Task item - Below are records; report how many of their lines contain the word "both", giving only the number.

Records -
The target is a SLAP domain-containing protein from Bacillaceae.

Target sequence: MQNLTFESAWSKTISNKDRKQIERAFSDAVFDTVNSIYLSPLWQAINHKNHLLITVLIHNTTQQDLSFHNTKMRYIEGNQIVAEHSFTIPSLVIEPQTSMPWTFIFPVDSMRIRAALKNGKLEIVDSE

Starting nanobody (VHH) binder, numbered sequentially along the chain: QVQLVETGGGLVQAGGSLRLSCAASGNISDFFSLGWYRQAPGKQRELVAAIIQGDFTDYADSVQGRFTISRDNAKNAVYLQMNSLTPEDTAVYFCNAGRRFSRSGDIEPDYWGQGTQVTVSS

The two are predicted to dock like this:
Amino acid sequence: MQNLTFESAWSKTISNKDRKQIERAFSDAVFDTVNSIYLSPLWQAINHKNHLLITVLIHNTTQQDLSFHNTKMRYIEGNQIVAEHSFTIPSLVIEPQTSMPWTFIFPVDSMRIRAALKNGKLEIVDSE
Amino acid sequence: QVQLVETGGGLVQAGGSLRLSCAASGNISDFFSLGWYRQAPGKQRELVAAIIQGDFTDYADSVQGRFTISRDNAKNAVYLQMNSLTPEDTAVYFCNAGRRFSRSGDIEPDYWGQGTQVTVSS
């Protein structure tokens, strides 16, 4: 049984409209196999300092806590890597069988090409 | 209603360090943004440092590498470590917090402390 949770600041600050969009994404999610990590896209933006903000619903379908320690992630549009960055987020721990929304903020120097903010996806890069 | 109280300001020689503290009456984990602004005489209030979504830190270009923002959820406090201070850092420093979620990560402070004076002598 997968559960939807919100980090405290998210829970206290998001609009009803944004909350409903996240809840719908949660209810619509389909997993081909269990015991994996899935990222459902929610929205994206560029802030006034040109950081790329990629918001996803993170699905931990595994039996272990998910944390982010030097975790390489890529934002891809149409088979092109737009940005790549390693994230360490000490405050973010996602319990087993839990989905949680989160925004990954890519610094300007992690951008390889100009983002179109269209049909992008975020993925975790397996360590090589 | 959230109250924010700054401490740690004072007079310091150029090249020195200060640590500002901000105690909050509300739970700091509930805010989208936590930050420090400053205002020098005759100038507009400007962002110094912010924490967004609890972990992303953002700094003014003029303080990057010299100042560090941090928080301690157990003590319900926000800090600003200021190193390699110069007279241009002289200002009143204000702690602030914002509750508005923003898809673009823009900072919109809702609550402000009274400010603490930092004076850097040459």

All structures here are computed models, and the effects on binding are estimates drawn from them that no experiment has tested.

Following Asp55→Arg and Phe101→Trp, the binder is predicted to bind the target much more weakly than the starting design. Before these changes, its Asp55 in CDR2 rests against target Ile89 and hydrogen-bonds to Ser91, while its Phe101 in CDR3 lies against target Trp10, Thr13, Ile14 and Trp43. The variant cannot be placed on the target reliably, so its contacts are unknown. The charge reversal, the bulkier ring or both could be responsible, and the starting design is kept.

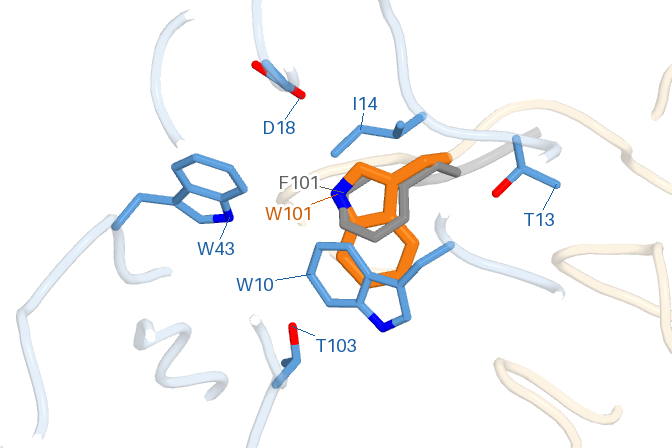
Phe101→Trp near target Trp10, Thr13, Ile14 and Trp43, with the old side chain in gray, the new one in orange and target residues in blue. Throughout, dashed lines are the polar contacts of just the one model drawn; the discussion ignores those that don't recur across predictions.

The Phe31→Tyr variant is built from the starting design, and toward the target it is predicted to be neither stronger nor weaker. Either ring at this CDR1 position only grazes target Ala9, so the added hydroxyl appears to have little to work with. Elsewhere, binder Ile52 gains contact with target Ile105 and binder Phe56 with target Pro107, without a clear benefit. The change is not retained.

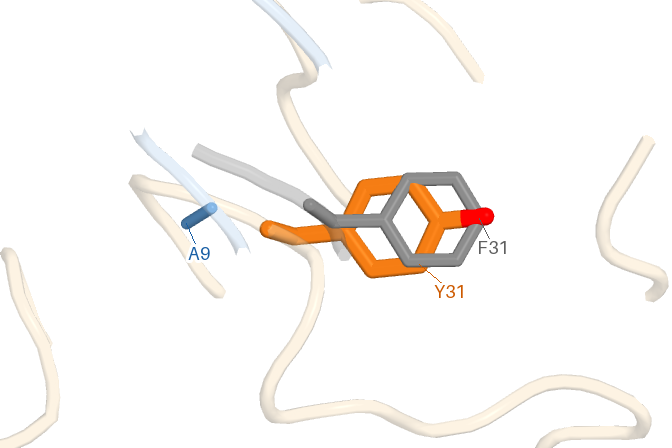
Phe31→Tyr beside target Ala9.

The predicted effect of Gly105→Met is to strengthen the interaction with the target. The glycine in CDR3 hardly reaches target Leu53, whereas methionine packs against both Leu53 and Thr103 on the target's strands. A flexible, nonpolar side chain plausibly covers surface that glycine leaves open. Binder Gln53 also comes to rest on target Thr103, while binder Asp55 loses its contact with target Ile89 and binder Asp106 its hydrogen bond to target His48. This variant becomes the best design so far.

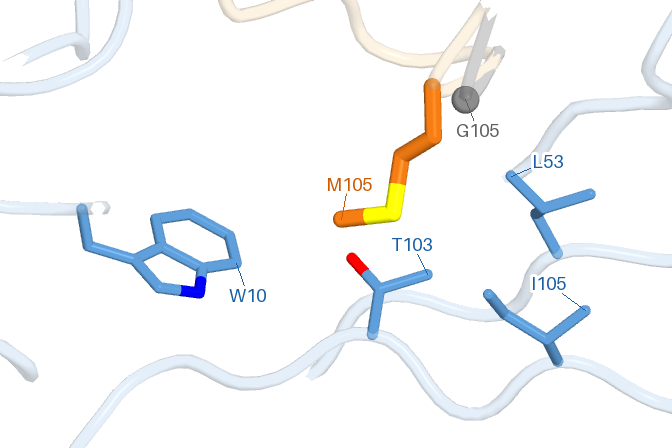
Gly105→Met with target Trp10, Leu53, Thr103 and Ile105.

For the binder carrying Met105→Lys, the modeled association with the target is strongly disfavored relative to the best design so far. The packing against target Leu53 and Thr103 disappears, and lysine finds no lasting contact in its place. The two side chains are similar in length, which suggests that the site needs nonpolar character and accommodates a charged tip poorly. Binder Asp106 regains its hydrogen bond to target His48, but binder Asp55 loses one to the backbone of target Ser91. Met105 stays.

Answer - 2